Dinas Bina Marga dan Sumber Daya Air (DBMSDA) Kota Bekasi memastikan progres perbaikan Jembatan Kemang Pratama di Kecamatan Bekasi Selatan kini telah memasuki tahap akhir penyelesaian.

Pembangunan infrastruktur vital yang sempat hancur diterjang banjir besar pada Maret 2025 lalu ini ditargetkan rampung sepenuhnya pada bulan Agustus 2026 mendatang.

​Kapan Jembatan Kemang Pratama Selesai Dibangun?

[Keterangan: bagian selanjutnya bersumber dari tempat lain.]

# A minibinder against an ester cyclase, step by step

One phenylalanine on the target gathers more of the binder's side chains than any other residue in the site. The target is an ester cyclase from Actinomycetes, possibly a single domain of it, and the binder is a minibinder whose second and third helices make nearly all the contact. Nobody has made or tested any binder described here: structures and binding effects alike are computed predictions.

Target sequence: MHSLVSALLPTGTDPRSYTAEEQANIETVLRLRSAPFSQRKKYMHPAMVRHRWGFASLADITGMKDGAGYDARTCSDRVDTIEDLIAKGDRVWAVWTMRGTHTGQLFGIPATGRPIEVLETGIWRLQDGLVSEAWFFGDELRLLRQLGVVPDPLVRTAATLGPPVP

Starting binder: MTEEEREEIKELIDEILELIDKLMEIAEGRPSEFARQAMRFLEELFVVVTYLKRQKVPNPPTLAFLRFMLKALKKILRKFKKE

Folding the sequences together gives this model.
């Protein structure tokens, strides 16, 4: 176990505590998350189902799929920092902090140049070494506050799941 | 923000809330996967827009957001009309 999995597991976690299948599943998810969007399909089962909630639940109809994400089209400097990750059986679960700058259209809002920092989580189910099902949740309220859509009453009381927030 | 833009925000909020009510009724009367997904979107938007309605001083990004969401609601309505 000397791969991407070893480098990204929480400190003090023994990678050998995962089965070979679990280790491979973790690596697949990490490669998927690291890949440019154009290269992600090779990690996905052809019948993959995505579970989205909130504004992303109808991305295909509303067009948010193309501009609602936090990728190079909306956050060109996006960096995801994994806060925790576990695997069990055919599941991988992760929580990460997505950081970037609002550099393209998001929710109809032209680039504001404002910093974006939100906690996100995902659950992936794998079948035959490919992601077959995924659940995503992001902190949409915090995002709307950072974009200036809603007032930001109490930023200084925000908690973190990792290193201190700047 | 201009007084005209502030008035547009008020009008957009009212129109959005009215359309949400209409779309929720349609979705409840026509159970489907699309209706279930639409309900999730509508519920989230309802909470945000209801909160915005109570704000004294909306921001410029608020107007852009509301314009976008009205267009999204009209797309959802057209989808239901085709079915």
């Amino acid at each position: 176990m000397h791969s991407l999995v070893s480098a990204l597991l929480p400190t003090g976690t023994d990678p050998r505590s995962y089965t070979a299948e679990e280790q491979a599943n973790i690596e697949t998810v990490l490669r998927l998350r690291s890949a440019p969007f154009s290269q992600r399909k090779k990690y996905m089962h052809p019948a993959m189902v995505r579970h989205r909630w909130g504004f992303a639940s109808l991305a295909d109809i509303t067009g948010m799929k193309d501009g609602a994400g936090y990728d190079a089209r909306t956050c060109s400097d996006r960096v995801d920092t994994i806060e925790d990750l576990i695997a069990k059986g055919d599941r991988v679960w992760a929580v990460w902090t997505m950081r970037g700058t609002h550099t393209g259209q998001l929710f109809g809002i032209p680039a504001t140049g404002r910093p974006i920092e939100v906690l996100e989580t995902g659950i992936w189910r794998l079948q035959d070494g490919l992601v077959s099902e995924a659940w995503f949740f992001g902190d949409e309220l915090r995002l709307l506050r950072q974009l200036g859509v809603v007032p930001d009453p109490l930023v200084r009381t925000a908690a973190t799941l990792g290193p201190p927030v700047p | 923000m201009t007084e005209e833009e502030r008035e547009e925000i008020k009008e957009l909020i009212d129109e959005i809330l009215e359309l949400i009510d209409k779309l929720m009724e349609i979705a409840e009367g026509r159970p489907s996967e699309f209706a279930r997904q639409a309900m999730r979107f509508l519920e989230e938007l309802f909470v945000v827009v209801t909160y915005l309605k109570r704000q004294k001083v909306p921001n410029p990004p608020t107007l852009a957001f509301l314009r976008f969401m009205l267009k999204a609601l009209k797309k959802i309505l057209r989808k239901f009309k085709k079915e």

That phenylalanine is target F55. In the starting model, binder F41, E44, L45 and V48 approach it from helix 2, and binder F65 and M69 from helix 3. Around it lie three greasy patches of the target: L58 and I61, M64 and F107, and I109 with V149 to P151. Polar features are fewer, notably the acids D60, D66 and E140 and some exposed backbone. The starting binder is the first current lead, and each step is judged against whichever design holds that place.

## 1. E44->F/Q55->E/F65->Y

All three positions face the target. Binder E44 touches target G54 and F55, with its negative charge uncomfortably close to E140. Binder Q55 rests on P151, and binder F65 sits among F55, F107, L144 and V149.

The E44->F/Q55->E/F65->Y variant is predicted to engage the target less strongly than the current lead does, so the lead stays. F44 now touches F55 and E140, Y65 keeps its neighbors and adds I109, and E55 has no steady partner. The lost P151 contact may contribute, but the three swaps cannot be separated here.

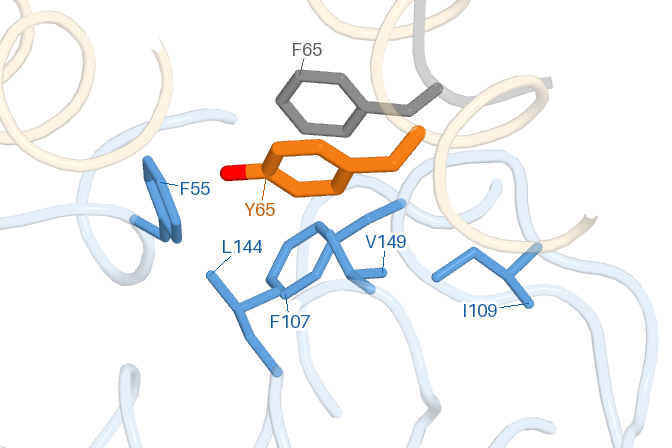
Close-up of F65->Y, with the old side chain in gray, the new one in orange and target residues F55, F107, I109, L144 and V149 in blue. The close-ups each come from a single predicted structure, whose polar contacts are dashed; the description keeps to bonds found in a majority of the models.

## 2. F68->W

​Kepala DBMSDA Kota Bekasi, Idi Sutanto, menegaskan bahwa perbaikan Jembatan Kemang Pratama berjalan sesuai jadwal dan diyakini tuntas pada Agustus 2026. Saat ini, fokus pengerjaan telah beralih pada tahap finishing dan penyelesaian jalan penghubung (oprit).

ADVERTISEMENT

ads

SCROLL TO RESUME CONTENT

​”Karena kemarin kita masih optimis penyelesaian jembatannya itu Agustus bisa. Karena, kan secara progres pengerjaan tinggal di Jalan Pendekatnya aja. Baik, disisi kiri dan kanan kita idealis kan sekalian ke jalan pendekatnya,” kata Idi Sutanto kepada Jurnalis RakyatBekasi.Com, Jumat (17/07/2026).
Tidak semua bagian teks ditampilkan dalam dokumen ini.